For more details on how to properly maintain the free memory pointer, we advise the relevant Solidity documentation to be consulted.

Alleviation (23cf815e61):

After extensive discussion and research on the topic in collaboration with the Maverick Protocol team, we concluded that both the original and the latest approach are correct and in adherence to the memory model of Solidity.

In detail, the Solidity documentation outlines that memory beyond the free memory pointer can be utilized as scratch space freely and the original implementation properly restored the free memory pointer at the 0x40 data slot.

As the original exhibit was invalid and the latest implementation is secure, we consider this exhibit to be nullified.

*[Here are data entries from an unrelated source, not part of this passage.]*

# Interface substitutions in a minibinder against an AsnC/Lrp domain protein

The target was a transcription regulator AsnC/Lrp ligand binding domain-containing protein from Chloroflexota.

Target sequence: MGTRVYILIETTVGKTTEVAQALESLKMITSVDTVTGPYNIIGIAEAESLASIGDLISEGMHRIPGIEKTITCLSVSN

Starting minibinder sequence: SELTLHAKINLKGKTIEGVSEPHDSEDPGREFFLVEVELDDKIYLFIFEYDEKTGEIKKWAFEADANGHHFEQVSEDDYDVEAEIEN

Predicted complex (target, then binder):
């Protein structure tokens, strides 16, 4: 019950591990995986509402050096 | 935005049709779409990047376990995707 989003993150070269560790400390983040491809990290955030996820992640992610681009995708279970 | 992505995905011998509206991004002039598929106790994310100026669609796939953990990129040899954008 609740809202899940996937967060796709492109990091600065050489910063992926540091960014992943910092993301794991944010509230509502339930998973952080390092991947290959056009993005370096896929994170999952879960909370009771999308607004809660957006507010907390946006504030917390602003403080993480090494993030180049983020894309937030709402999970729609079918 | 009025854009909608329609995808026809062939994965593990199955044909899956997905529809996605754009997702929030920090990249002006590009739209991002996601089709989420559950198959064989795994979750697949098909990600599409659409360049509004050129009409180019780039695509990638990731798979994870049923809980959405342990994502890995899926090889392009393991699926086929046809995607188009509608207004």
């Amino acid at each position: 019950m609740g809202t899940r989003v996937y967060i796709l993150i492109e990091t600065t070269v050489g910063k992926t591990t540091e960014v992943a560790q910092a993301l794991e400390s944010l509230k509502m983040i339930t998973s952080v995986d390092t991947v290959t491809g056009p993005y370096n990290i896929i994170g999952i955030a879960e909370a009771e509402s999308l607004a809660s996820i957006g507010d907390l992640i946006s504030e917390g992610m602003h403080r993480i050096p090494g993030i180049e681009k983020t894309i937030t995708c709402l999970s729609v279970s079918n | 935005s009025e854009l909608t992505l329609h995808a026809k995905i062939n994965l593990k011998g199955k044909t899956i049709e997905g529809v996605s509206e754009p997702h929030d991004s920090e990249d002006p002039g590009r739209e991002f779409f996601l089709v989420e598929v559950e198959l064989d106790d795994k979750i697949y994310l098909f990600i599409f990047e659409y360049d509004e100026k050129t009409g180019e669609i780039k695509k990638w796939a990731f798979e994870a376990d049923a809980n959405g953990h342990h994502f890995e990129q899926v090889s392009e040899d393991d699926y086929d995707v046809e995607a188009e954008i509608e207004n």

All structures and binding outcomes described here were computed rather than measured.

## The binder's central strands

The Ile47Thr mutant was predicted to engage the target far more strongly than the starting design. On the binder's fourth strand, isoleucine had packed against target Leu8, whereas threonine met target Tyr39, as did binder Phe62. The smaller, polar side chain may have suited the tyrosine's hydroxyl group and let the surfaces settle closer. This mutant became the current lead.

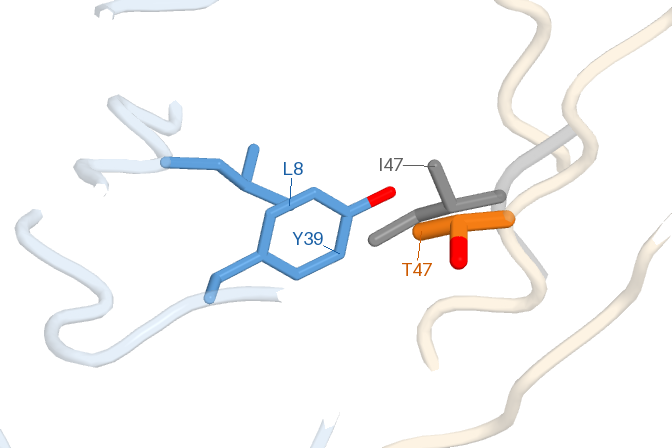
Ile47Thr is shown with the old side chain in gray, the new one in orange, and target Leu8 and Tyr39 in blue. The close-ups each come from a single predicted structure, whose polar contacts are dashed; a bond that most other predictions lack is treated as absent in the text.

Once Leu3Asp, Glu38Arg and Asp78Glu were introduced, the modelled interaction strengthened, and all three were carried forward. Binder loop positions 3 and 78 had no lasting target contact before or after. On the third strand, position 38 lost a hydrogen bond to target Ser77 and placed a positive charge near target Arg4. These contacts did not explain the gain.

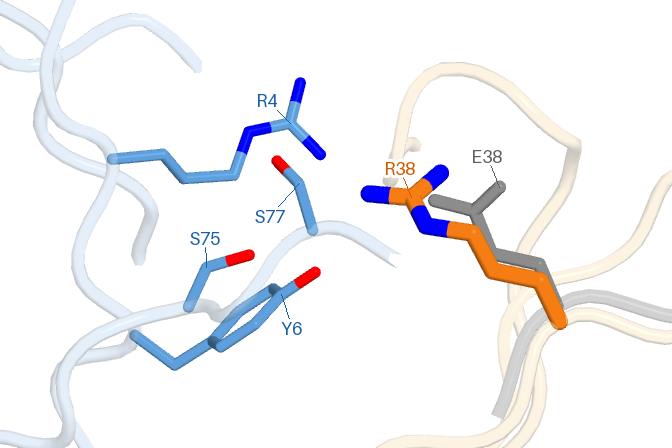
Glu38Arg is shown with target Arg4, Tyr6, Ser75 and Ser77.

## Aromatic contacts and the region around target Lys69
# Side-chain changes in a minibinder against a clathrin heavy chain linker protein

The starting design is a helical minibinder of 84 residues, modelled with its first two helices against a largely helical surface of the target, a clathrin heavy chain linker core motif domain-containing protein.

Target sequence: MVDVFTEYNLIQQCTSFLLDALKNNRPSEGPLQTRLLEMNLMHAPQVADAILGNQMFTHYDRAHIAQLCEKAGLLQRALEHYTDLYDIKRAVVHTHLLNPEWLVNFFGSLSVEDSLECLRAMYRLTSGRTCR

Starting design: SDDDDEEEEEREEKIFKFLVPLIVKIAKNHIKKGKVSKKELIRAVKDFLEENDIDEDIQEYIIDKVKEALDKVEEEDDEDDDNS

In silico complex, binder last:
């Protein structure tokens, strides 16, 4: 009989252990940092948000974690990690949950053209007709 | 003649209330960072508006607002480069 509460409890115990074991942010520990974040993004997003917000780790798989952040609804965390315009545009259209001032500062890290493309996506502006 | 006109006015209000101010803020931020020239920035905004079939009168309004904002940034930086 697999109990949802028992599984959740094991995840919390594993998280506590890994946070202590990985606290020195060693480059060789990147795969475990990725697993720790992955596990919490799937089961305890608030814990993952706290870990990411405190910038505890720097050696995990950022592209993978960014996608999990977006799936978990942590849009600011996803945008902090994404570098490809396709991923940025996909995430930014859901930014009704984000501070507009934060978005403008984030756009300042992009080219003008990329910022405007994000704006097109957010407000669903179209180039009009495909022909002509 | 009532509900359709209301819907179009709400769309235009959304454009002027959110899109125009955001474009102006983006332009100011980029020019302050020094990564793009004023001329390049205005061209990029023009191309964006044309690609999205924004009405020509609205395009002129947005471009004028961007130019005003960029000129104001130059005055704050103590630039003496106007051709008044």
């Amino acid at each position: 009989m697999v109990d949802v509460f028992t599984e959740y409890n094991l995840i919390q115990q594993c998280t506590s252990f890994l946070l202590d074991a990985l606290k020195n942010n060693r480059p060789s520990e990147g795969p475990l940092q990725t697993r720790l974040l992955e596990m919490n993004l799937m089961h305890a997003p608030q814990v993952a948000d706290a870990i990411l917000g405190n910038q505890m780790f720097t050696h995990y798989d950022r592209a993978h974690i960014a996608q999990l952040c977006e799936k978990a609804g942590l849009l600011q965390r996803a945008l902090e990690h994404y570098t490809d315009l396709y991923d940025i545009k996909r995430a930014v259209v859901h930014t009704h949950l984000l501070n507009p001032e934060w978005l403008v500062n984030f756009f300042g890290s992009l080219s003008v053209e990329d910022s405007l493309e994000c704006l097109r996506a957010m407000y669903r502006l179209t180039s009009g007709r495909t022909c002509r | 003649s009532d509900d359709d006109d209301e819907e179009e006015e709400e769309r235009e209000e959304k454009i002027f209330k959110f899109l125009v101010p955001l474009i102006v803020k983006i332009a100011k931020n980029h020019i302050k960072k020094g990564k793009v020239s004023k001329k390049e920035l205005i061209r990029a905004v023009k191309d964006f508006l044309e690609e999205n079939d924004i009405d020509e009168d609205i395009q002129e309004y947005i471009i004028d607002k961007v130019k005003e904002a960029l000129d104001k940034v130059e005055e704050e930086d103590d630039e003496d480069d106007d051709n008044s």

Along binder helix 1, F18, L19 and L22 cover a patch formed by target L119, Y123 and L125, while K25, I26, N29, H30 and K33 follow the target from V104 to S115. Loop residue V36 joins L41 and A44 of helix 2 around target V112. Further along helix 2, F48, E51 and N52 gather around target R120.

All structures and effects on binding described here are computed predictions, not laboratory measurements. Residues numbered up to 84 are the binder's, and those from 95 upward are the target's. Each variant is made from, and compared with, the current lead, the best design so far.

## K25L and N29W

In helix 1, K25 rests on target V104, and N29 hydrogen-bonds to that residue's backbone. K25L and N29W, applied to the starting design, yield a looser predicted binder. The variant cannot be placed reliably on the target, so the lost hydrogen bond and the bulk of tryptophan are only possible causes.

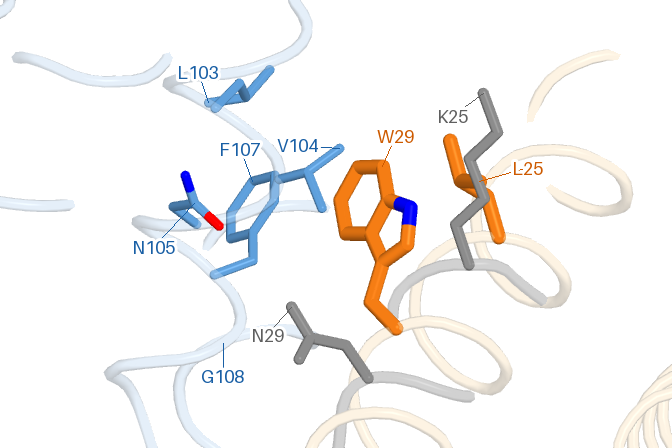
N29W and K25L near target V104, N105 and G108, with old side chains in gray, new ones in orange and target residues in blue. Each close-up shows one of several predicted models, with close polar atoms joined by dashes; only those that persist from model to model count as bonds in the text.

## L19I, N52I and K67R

TLB-02M: Inexistent Masking of Input Arguments

Type	Severity	Location
Language Specific		TransferLib.sol:L25, L67, L68

Description:

The referenced assembly statements will utilize address based input arguments that are not masked to erase their dirty bits. Per the Solidity documentation's security considerations section, data types that occupy less than 32 bytes may have dirty higher order bits that should be cleared when using assembly blocks.

Impact:

The present functions of the contract are not susceptible to such higher-order corruption due to properly storing a single argument per 32-byte slot, however, we still consider this a best practice recommendation to avoid potential compiler-level complications.

Example:

Copy
22// Write the abi-encoded calldata into memory, beginning with the function selector.
23mstore(0, 0xa9059cbb00000000000000000000000000000000000000000000000000000000)
24// Append arguments. Addresses are assumed clean. Transfer will fail otherwise.
25mstore(0x4, to)
26mstore(0x24, amount) // Append the "amount" argument.

Recommendation:

We advise a bit masking operation to be performed for each argument, ensuring that the address arguments do not contain any corrupt higher-order bits.

Alleviation (175f8c39b19df69134add3aa8a2a042ce3047763):

The Maverick Protocol team evaluated this exhibit and clarified that bit masking the input address values would incur unnecessary gas overhead as the relevant function calls would fail with incorrect arguments.

As such, we consider this exhibit safely acknowledged.